Growing up our parents, grandparents and teachers taught us to always be kind and share our toys with others. As adults, we never anticipated that these values would be taken so literally. The rise of the sharing economy has us sharing our homes, our cars and other resources with complete strangers and feeling good about it! Or do we?
We’re seeing all kinds of these sharing economy “pioneers” popping up lately but what does this mean for traditional vendors and what are the risks involved? With companies like Airbnb, Uber and DogVacay, anyone can source out reliable services without emptying their bank account. Airbnb allows anyone with access to the internet the ability to seek out and book unique and economical accommodations in over 190 countries without the high costs of a traditional hotel. Uber offers a service to connect drivers and passengers creating an opportunity for average commuters to make a few dollars while offering passengers a ride that costs on average 1.5x less than a taxi. And of course, there is even money saving services for dog lovers. DogVacay offers dog owners a network of local “Pet Sitters” near your home that you can browse for and book online and offering another option to a kennel. With DogVacay, your beloved pooch will be cared for in the comforts of someone’s home rather than the confines of a kennel and often at a lower price!

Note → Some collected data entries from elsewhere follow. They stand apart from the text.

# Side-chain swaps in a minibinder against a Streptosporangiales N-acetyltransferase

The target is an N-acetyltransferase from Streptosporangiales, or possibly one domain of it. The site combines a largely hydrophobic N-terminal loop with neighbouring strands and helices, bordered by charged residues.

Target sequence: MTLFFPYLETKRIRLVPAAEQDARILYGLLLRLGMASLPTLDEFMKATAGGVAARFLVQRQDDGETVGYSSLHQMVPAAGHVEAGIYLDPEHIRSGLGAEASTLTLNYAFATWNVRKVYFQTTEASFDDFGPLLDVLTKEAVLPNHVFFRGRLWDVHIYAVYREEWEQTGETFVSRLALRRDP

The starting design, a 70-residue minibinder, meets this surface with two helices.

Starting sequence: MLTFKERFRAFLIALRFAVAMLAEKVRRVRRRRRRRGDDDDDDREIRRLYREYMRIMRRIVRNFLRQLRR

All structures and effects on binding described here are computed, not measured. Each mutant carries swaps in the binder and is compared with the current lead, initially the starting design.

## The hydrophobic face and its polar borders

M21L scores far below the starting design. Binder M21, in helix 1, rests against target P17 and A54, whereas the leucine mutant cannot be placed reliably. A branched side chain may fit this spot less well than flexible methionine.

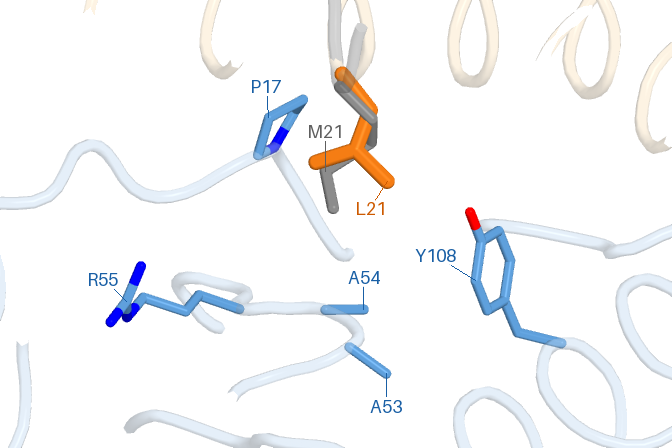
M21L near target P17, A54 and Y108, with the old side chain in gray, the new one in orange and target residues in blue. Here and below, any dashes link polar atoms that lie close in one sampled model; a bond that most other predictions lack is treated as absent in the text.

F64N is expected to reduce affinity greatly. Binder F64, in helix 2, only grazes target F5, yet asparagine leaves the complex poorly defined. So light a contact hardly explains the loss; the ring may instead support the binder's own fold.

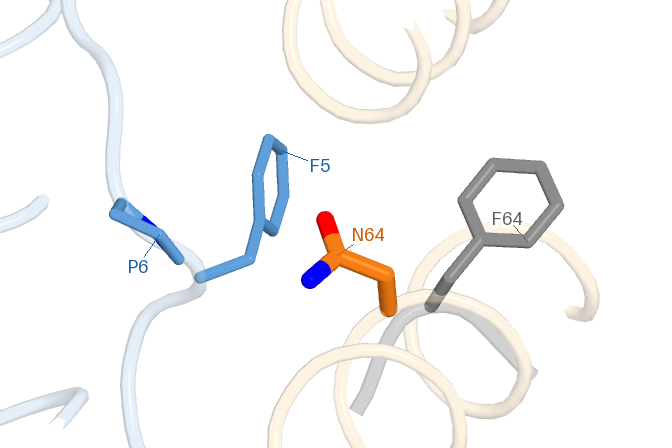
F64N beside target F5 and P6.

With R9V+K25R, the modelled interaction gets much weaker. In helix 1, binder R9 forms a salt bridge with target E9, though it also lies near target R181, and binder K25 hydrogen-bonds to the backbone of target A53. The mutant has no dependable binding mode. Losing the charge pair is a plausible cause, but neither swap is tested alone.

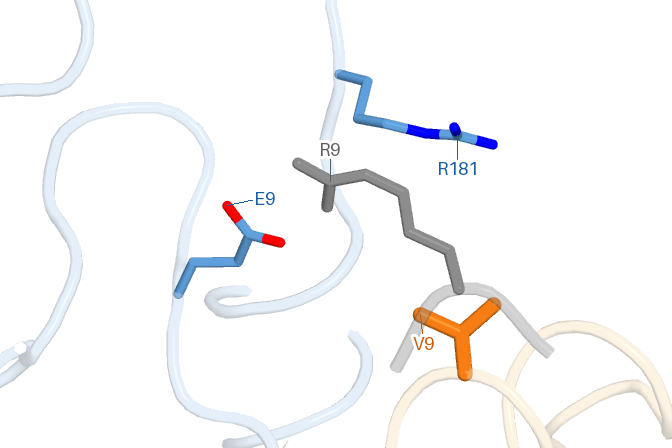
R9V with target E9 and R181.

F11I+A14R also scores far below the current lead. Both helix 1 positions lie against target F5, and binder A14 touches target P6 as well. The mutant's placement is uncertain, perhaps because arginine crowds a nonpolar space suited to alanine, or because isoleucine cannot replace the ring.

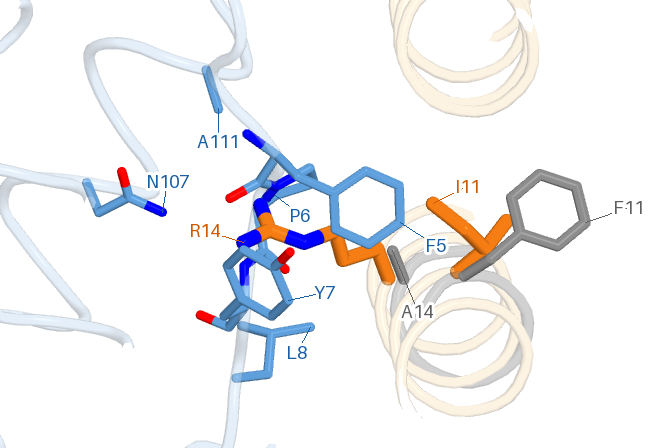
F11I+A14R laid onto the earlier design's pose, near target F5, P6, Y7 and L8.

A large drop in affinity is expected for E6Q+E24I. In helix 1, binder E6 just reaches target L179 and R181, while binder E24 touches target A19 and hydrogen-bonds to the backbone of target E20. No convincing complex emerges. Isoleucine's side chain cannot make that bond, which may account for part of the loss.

Millennials are a large part of this sharing economy and its acceptance in society. They are part of a “post-ownership” generation where owning something does not have the same value as it used to. They would rather utilize their funds in other ways than home or car ownership.
With all of these great benefits in mind; lower costs, ease of use and unique opportunities, why are so many people so hesitant to take advantage of these services. Well, there is something to be said about the comforts of traditional service providers and the sense of safety we associate with that established business model.
While some seem to show no discomfort with this new sharing economy. For them a raving review on a blog site holds just as much merit as a five star rating on a hotel’s name and a “thumbs up” of approval makes them feel okay about hopping into a car with a complete stranger.
Others however worry about the safety precautions in place for the consumer of these services. Were there background checks completed on the person I am about to get into a car with? Is their license current and do they possess a perfect driving record? Will the home or apartment I have rented be clean and tidy and will it be pet/smoke free as promised? Will the people taking care of my beloved dog treat him or her with the utmost kindness and love just as I would? While any of these things can go just as easily awry with a reputable service provider, we have a tendency to feel better about it when there is a large company name behind it.
These hesitant consumers are not the only ones to disapprove of these new sharing services – traditional vendors aren’t too happy about it either. There are stories of taxi drivers in Paris rioting and burning cars in protest of Uber and lobbying in New York City by the city’s hotels to have Airbnb banned. It seems that not everyone is on the same page!
The adHOME employees each had their own opinions on the rise of this new sharing economy and the services being offered and it seems that we aren’t all on the same page either. What do you think? Would you give one of these services a try?